We need to put sustained pressure on the government in Baghdad to gets its political house in order, move forward with national reconciliation, and finally, stand up a national guard. Baghdad needs to accept, even embrace, arming Sunni and Kurdish forces in the war against ISIS. But if Baghdad won’t do that, the coalition should do so directly.
This in an interesting passage. She sets the goal of pushing Iraq to become the state we want it to be. Which again sounds far-fetched — we have plenty of evidence that we can’t mold Iraq to our wishes. But then she says, if Iraq won’t arm these people, we will. Meaning we get more involved on a lower level with the various parties that in many cases have proven difficult to work with. And we make an even larger commitment.
On the Syrian side, the big obstacle to getting more ground forces to engage ISIS beyond the Syrian Kurds, who are already deep in the fight is that the viable Sunni opposition groups remain understandably preoccupied with fighting Assad, who, let us remember, has killed many more Syrians than the terrorists have. But they are increasingly under threat from ISIS as well, so we need to move simultaneously toward a political solution to the civil war that paves the way for a new government with new leadership, and to encourage more Syrians to take on ISIS as well.
So we will solve the Syrian Civil War and do nation-building in Syria as well. It sounds naïve. Will this happen? What reason do we have to think it will, other than we think that it should? What if it doesn’t?
And Russia and Iran have to face the fact that continuing to prop up a vicious dictator will not bring stability.
The goal is to get Iran and Russia to share our vision and to realize that supporting Assad is wrong. Even though we have proven to be spectacularly wrong about the Middle East on multiple instances. Will Russia and Iran (whom Hillary was disparaging and threatening just last month) do what we want just because we say they must? This again sounds naïve.
Now, much of this strategy on both sides of the border hinges on the roles of our Arab and Turkish partners, and we must get them to carry their share of the burden with military intelligence and financial contributions, as well as using their influence with fighters and tribes in Iraq and Syria.

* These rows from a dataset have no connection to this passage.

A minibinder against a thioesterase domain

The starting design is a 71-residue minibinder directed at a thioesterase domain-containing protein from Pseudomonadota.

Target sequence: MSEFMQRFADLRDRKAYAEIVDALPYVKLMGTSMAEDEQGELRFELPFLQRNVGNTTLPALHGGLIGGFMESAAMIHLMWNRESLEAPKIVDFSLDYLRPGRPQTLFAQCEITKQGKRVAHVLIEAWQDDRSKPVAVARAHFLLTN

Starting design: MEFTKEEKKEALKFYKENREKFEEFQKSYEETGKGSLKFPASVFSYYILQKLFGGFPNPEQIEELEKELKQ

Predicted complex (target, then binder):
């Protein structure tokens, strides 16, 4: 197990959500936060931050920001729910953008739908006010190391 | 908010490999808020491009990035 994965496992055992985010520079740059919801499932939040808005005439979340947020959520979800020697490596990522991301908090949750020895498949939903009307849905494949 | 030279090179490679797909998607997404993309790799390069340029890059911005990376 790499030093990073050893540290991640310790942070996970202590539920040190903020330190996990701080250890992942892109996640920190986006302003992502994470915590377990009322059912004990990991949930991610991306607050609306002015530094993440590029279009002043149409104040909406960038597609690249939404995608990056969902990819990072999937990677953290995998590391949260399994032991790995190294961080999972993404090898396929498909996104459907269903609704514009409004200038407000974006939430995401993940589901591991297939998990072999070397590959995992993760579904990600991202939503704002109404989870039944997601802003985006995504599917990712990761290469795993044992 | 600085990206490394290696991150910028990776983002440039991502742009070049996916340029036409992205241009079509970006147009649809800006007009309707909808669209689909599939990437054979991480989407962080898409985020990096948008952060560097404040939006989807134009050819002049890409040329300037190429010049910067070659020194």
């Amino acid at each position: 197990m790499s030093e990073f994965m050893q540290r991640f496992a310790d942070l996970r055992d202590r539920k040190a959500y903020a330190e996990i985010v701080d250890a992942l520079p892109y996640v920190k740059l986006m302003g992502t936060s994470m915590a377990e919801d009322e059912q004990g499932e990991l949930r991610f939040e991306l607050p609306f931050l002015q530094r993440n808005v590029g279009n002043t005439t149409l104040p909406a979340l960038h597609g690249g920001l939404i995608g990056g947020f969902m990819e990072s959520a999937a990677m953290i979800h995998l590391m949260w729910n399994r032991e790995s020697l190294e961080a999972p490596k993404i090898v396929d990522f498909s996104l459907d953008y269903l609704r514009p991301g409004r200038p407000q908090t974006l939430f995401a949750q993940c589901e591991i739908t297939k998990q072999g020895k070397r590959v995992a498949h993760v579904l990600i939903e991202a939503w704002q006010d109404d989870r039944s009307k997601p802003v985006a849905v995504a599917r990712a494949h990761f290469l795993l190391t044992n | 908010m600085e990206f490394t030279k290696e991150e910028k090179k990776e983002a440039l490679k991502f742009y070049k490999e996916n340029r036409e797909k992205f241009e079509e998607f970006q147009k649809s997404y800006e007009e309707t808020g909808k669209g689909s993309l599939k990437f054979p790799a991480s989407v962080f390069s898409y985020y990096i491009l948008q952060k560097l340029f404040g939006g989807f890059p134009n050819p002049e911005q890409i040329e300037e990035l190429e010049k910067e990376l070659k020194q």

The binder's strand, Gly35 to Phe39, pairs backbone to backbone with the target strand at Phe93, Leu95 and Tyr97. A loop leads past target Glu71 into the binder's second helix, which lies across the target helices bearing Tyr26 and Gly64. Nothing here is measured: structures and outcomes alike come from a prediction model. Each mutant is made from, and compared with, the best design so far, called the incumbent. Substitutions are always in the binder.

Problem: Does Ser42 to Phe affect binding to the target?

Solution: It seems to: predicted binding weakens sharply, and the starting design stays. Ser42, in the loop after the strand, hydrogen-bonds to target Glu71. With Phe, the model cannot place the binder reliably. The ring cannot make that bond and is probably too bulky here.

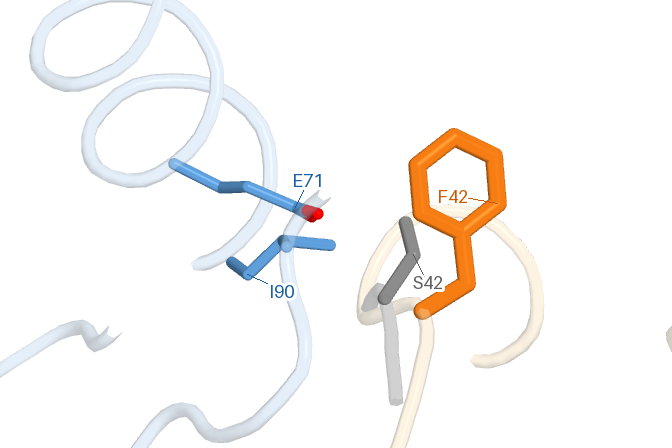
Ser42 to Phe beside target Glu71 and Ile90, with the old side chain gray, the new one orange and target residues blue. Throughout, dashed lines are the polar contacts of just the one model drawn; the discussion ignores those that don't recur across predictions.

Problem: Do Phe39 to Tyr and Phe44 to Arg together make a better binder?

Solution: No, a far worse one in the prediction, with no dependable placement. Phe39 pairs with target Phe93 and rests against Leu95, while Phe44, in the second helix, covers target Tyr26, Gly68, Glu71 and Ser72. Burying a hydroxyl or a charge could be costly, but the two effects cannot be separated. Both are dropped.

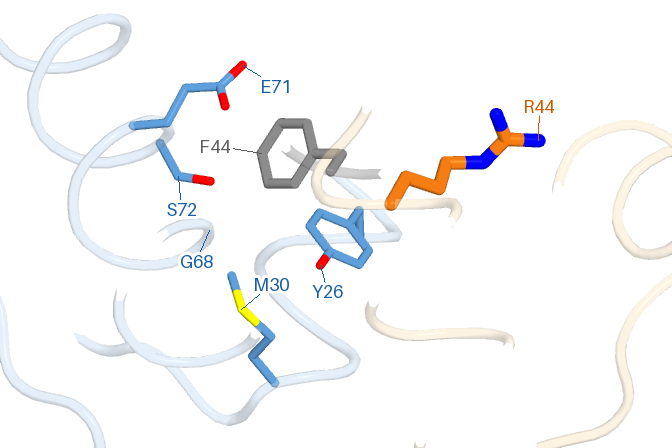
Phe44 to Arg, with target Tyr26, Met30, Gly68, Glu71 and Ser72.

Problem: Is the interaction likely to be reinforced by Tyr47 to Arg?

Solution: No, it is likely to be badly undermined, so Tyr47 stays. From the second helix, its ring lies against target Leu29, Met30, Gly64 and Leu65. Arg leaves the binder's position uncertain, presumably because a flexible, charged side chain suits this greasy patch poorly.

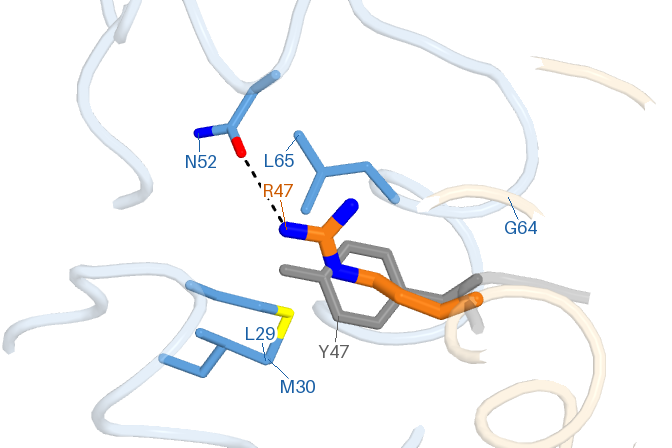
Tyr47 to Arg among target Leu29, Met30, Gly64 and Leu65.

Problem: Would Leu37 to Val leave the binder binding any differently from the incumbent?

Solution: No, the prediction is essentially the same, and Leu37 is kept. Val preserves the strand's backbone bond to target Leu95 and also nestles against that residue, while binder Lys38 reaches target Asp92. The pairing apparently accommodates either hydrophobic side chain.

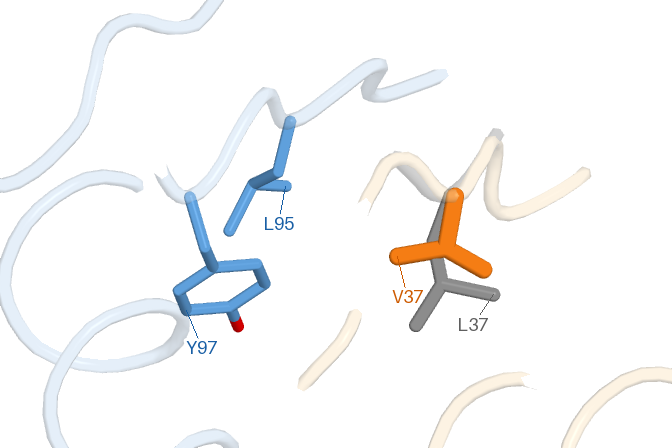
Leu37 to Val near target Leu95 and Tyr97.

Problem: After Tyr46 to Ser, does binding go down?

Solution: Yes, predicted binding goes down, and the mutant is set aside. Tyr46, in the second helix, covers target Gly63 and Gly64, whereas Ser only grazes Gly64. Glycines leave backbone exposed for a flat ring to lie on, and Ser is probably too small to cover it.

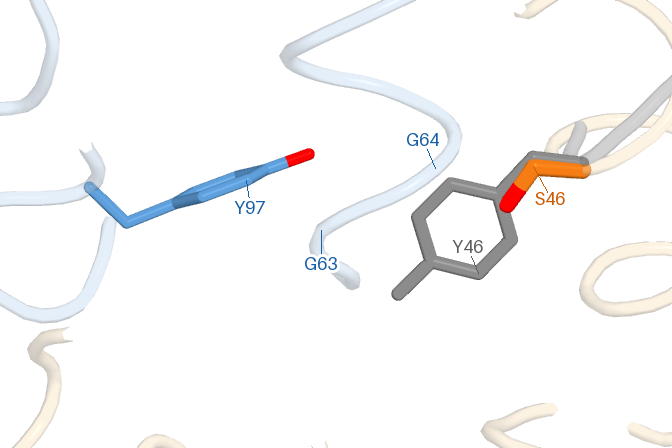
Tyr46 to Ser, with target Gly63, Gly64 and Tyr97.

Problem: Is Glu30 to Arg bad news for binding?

It’s hard not be sarcastic. Is she referring to our Arab partners who supply funds for Islamic extremists? The record here is not good. Again, this goal runs counter to proven reality.
As difficult as it may be, we need to get Turkey to stop bombing Kurdish fighters in Syria who are battling ISIS and become a full partner in our coalition efforts against ISIS.
Turkey, like all the other players here, has its own view of what’s important. Sure, it would be wonderful if they would make nice with the Kurds and do what we want. But nations follow their own ideas. Turkey is very worried about the Kurds.
We cannot view Iran and ISIS as separate challenges. Regional politics are too interwoven. Raising the confidence of our Arab partners and raising the costs to Iran for bad behavior will contribute to a more effective fight against ISIS.
It’s notable how she weaves antipathy toward Iran into this. So we’re going to be punishing Iran (how?) at the same time as we are cajoling, molding, buying off all these other players. It’s an immense commitment.
Later on she drops this:
We have to join with our partners to do the patient, steady work of empowering moderates and marginalizing extremists, supporting democratic institutions and the rule of law, creating economic growth that supports stability, working to curb corruption, helping train effective and accountable law enforcement, intelligence, and counterterrorism services.
On top of all the nation-building, punishing, cajoling, civil-war solving, etc., we’re going to be creating economic growth that supports stability in Syria and Iraq, and I guess in surrounding areas where support for ISIS comes from. We’ll definitely need a magic wand for this one.
This speech isn’t a realistic strategy. It’s a wish list.